= Fort des Épinettes =

Fort des Épinettes was a trading post or posts on the Assiniboine River from 1768 to 1811. It was also called Pine Fort and is not to be confused with Pine Island Fort. It was the first post on the Assiniboine and was closely associated with Brandon House/Fort Assiniboine/Fort La Souris 18 miles to the west. For background see Assiniboine River fur trade.

1. 1768-1781, Pedlar: Thomas Correy, Forrest Oakes and Charles Boyer independent traders from Montreal established the first Pine Fort probably in 1768. It met resistance from the local Assiniboines who wanted to preserve their middleman status in the trade to the west and south. Following a devastating smallpox epidemic which struck down many of the native people and some of the traders it was abandoned in 1781. One old source says it was called Assiniboine House

2. 1785-1794, NWC: The second post was established by the North West Company about three quarters of a mile upstream. Because it was near the head of easy navigation and in the buffalo country which provided pemmican it became a major depot for the trade in the Assiniboine area. In 1790 Peter Pond noted that there was trade with the Mandans who were twelve days away on horseback. In 1794 it was threatened by a group of 600 Sioux. The master, one of the McKays, bought them off with 200 made beaver worth of trade goods. In 1794 the post was closed in preference to the new NWC post of Fort Assiniboine#1.

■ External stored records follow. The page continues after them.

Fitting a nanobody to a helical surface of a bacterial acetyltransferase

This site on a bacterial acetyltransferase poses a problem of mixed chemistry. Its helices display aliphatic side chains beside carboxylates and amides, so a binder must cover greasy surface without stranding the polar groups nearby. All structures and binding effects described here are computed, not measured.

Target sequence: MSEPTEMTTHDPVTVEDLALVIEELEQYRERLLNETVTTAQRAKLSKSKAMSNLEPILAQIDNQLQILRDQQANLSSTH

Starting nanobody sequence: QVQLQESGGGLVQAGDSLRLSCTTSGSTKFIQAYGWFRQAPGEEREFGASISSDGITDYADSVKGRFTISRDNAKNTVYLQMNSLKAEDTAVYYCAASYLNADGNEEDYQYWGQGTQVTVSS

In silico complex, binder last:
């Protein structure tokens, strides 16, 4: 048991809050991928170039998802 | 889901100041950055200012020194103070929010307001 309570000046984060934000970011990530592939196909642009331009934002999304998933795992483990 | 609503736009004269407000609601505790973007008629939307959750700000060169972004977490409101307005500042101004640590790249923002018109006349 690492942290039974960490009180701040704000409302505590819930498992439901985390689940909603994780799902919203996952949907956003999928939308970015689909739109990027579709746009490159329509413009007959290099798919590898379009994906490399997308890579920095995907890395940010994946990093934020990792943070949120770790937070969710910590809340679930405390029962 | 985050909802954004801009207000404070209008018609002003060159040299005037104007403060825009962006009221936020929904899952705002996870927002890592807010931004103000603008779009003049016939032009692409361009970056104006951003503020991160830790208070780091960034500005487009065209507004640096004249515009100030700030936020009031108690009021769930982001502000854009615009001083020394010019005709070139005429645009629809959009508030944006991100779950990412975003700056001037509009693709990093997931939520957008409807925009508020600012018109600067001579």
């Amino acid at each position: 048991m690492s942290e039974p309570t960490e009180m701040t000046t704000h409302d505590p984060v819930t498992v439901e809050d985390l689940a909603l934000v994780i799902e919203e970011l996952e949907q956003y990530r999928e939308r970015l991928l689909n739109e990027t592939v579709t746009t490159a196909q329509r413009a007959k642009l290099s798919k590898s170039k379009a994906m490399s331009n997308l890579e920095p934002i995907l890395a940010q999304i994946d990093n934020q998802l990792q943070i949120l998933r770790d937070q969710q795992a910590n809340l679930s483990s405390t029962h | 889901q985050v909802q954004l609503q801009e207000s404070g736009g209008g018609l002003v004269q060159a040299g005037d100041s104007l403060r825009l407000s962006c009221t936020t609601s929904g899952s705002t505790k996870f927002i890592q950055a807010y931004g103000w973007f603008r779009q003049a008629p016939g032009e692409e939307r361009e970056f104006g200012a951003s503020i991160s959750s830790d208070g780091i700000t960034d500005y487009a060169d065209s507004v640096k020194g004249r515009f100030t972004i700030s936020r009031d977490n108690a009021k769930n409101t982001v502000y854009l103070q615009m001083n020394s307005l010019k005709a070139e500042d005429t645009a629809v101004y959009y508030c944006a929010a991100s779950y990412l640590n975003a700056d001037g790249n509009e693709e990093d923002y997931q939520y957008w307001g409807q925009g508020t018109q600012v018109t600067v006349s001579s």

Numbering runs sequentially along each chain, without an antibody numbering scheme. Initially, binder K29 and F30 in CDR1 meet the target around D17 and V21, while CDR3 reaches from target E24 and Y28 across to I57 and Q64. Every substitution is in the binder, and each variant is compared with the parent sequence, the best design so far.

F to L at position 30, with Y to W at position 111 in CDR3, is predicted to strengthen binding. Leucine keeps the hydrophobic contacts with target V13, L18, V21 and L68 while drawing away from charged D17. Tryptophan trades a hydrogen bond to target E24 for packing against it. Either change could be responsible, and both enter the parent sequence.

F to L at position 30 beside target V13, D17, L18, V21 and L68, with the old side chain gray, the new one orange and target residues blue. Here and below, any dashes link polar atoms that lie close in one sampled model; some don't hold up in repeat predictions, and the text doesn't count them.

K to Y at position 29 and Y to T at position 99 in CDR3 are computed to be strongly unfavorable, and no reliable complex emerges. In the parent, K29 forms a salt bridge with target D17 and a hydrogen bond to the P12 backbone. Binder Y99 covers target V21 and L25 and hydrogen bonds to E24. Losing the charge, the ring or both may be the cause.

3. 1807-1811, NWC: In 1807 Fort Assiniboine#1 was torn down and its parts rafted downriver to the old Fort des Épinettes site. In 1811 it was closed and moved upriver to Fort la Souris#2.

==Location==
It was located on a horseshoe bend of the Assiniboine, east of the mouth of Épinette Creek, on a high level plain 75 feet above the river. There was a good supply of birchbark and watap for canoe-building but few large trees for construction. Archaeological work was done in 1971-74. It was on an oxbow lake that was cut off in 1979. In 1890 Joseph Tyrrell found that much of the first fort downstream had been washed away by the river. This is in Spruce Woods Provincial Park. The Manitoba Historical Society
article (references) puts it about a mile northwest of where Manitoba Highway 5 crosses the river.